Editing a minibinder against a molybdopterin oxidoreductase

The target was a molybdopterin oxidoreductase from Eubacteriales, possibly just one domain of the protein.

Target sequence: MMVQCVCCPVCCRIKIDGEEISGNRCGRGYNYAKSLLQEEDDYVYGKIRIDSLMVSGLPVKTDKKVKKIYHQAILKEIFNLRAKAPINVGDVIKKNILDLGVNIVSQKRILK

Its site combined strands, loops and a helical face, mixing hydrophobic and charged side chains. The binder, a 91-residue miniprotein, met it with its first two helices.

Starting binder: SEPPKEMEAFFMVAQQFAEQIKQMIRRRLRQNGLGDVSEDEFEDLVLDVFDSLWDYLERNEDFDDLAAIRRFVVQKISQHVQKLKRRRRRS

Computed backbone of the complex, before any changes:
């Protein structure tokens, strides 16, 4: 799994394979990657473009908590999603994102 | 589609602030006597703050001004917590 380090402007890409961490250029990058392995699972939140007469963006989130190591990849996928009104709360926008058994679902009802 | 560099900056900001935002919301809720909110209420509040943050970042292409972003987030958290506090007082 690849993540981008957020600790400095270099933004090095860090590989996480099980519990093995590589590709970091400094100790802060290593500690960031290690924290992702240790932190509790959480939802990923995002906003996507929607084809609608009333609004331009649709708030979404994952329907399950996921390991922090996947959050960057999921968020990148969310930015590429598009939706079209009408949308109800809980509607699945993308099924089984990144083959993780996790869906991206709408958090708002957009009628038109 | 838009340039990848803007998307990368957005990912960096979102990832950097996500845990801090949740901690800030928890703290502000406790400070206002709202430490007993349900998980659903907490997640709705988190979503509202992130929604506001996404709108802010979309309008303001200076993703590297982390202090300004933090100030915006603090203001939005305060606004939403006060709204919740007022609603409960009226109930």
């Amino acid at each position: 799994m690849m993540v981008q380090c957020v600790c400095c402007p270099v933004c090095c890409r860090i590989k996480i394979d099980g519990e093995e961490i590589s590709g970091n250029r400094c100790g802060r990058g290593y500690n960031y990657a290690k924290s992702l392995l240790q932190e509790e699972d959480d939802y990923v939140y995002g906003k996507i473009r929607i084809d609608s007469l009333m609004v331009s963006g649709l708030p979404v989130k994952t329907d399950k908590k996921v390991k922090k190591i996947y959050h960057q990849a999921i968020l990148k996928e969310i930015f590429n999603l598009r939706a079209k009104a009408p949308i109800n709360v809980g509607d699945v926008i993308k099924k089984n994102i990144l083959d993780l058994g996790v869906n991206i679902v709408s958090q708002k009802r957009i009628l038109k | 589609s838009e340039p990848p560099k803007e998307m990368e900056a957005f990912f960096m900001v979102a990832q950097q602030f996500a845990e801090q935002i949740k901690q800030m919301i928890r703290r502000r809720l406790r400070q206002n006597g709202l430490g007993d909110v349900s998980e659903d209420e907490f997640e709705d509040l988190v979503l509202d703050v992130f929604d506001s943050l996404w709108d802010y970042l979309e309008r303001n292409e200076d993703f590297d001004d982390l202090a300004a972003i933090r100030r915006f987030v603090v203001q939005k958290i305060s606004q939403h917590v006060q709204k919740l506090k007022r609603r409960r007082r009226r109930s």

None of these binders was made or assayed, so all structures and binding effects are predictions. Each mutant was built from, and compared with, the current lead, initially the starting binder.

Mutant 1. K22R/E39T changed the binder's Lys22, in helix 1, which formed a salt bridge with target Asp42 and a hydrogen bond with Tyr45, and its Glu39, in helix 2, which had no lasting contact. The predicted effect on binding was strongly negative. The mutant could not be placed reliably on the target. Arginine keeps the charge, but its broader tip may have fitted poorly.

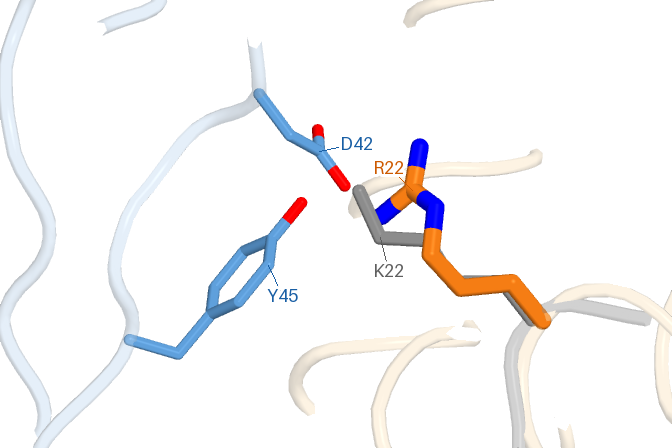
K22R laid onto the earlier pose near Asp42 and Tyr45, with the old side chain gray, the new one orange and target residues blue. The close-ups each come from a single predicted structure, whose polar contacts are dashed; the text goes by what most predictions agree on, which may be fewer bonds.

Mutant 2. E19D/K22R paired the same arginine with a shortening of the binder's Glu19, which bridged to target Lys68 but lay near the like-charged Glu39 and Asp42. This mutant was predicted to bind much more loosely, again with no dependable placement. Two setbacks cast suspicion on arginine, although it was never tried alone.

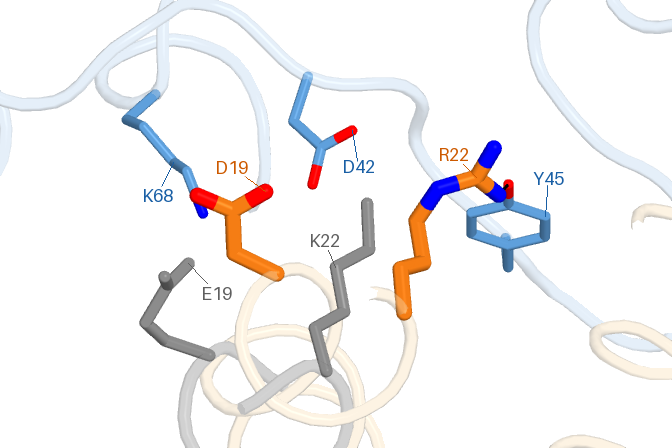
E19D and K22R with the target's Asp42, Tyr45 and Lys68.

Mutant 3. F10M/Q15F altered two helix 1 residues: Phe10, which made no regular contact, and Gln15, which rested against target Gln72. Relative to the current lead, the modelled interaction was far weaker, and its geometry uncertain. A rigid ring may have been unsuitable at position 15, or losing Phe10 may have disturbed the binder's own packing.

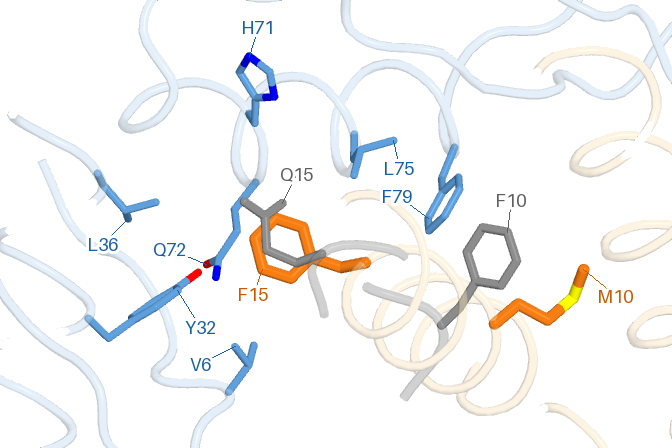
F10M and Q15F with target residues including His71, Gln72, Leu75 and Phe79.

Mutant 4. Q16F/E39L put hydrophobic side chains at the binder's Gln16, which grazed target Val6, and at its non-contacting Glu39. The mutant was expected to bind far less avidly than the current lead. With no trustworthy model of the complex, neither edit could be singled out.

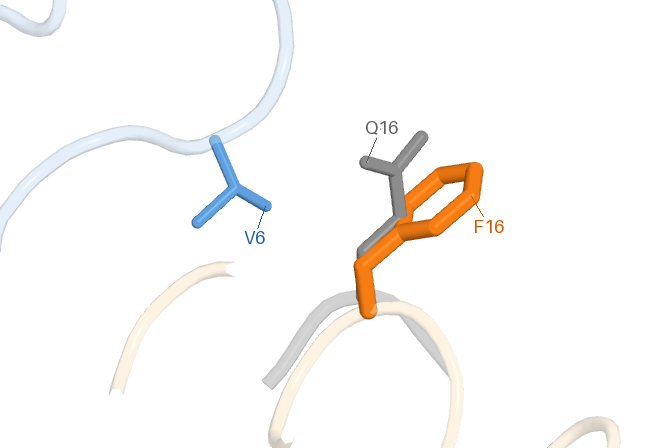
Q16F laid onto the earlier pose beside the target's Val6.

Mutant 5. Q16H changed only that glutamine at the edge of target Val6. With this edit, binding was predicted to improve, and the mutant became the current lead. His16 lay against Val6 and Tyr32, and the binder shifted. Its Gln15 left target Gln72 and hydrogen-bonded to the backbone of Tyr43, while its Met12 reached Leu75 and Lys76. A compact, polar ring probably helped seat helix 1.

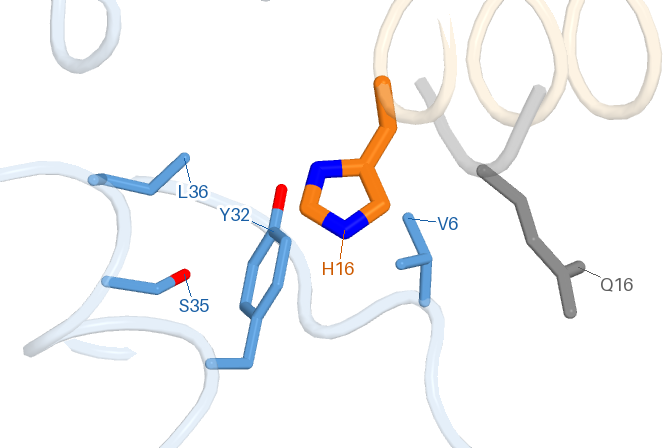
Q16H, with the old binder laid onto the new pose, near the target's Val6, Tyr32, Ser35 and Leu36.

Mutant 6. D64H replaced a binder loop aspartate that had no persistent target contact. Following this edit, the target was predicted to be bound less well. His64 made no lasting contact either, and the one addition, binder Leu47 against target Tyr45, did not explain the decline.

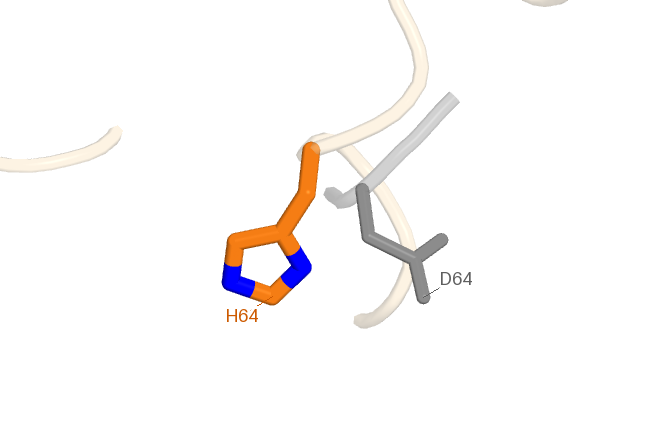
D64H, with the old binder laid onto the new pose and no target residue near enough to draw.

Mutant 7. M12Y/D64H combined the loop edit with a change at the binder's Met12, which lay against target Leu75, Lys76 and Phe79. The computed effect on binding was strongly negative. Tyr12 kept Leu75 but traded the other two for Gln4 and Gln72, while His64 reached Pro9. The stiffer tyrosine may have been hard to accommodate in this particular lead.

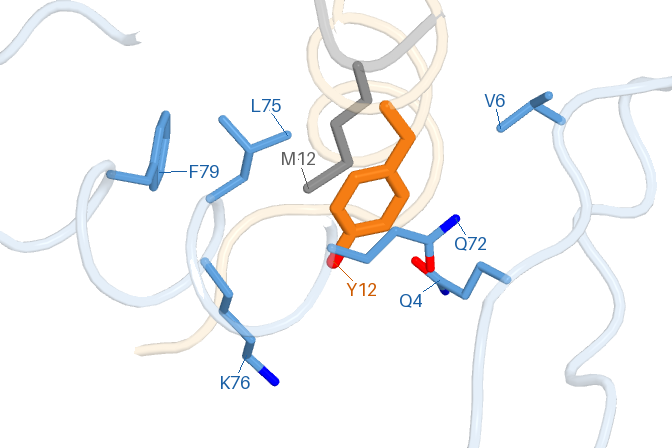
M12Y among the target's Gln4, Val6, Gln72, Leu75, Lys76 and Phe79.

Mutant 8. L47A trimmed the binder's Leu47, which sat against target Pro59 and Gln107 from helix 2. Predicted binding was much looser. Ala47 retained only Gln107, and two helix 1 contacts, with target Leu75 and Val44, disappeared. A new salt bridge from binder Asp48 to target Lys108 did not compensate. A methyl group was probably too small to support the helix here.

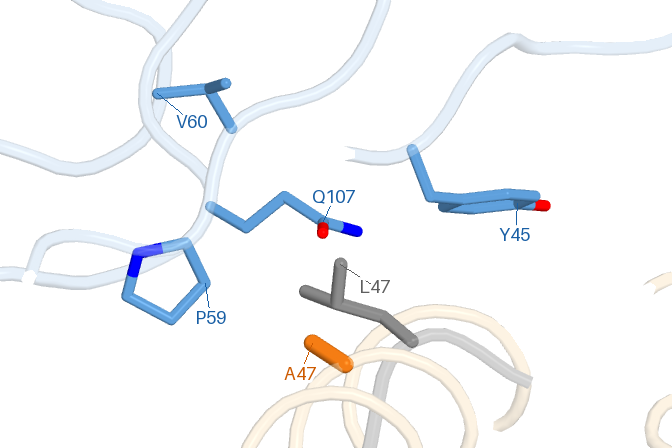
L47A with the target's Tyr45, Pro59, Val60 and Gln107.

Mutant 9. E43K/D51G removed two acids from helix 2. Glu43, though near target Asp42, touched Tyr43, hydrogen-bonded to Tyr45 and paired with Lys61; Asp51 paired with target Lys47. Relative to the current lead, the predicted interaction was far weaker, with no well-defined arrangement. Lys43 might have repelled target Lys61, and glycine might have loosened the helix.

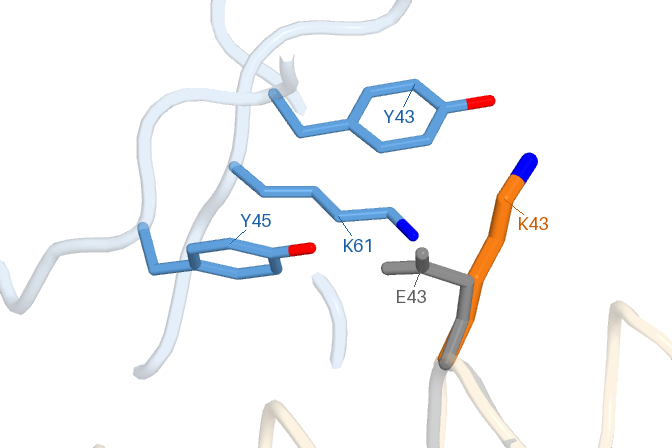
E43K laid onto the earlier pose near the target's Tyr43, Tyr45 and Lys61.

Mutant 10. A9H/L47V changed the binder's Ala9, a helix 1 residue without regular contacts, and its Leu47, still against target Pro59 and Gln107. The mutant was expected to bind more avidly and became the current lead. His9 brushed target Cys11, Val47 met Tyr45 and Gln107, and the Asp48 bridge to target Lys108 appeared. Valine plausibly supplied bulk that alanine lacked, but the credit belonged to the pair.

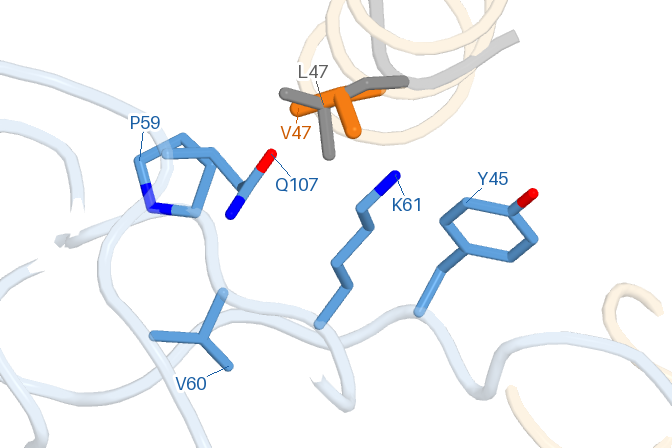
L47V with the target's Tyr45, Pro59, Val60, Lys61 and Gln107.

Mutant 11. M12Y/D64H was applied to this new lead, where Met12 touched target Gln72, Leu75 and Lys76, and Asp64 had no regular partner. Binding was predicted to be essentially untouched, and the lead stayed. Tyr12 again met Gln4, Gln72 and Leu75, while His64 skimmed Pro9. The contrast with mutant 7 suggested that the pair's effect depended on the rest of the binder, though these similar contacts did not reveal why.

What you need to do
Please repeat the lines of the material above exactly, starting with the line that contains "K22R laid onto" and ending with the line that contains "F10M and Q15F". Leave the pictures out.

Result of the task
K22R laid onto the earlier pose near Asp42 and Tyr45, with the old side chain gray, the new one orange and target residues blue. The close-ups each come from a single predicted structure, whose polar contacts are dashed; the text goes by what most predictions agree on, which may be fewer bonds.

Mutant 2. E19D/K22R paired the same arginine with a shortening of the binder's Glu19, which bridged to target Lys68 but lay near the like-charged Glu39 and Asp42. This mutant was predicted to bind much more loosely, again with no dependable placement. Two setbacks cast suspicion on arginine, although it was never tried alone.

E19D and K22R with the target's Asp42, Tyr45 and Lys68.

Mutant 3. F10M/Q15F altered two helix 1 residues: Phe10, which made no regular contact, and Gln15, which rested against target Gln72. Relative to the current lead, the modelled interaction was far weaker, and its geometry uncertain. A rigid ring may have been unsuitable at position 15, or losing Phe10 may have disturbed the binder's own packing.

F10M and Q15F with target residues including His71, Gln72, Leu75 and Phe79.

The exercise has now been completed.